◆ What you have to do ◆
Repeat exactly the lines below that lie between the line with "The starting design" and the line with "Predicted complex (target, then", counting both of those lines as part of the answer.

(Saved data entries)
——
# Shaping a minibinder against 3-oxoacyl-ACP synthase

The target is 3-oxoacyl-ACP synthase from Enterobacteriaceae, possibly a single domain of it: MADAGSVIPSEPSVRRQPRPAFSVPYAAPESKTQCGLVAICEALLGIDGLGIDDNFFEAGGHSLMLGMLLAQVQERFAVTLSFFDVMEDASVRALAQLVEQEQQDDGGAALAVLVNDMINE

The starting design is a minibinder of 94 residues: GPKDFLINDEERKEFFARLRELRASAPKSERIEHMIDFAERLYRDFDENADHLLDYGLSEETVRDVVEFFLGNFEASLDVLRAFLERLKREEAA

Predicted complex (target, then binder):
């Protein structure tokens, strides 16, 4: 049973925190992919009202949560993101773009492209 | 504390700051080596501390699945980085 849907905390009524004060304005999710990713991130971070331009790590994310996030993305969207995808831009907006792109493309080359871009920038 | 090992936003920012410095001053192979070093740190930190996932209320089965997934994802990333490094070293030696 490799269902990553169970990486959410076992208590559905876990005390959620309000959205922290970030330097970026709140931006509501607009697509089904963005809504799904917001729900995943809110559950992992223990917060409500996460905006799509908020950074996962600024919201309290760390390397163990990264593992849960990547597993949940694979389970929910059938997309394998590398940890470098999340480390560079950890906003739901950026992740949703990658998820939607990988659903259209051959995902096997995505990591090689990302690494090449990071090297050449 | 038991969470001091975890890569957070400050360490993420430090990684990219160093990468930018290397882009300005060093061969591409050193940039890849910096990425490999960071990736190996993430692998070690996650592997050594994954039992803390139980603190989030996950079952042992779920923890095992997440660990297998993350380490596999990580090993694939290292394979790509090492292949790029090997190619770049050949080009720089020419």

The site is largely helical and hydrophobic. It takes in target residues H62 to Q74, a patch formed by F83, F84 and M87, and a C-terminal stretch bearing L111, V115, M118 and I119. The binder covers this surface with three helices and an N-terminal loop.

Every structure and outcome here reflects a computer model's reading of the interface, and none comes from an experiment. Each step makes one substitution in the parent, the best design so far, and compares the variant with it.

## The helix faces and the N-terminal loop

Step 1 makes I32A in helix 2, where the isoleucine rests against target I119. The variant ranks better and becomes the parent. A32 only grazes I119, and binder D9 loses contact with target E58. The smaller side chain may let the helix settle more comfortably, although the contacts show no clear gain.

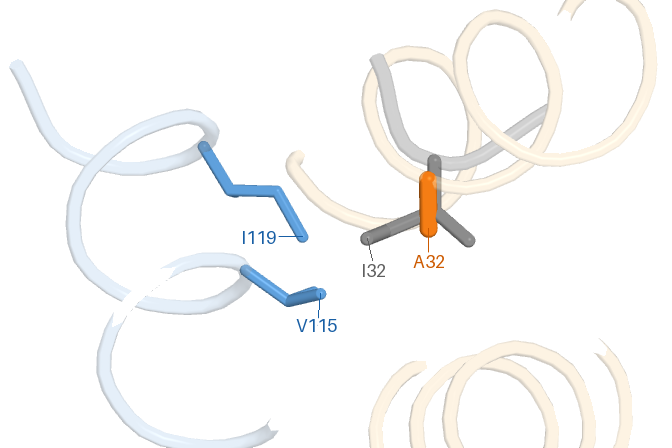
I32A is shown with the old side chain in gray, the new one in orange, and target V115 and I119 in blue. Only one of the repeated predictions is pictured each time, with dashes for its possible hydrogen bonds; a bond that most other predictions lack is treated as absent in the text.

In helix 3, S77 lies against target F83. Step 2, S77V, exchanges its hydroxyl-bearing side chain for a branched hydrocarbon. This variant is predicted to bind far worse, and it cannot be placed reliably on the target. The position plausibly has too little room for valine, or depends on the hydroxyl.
——
◆ Response area ◆
The starting design is a minibinder of 94 residues: GPKDFLINDEERKEFFARLRELRASAPKSERIEHMIDFAERLYRDFDENADHLLDYGLSEETVRDVVEFFLGNFEASLDVLRAFLERLKREEAA

Predicted complex (target, then binder):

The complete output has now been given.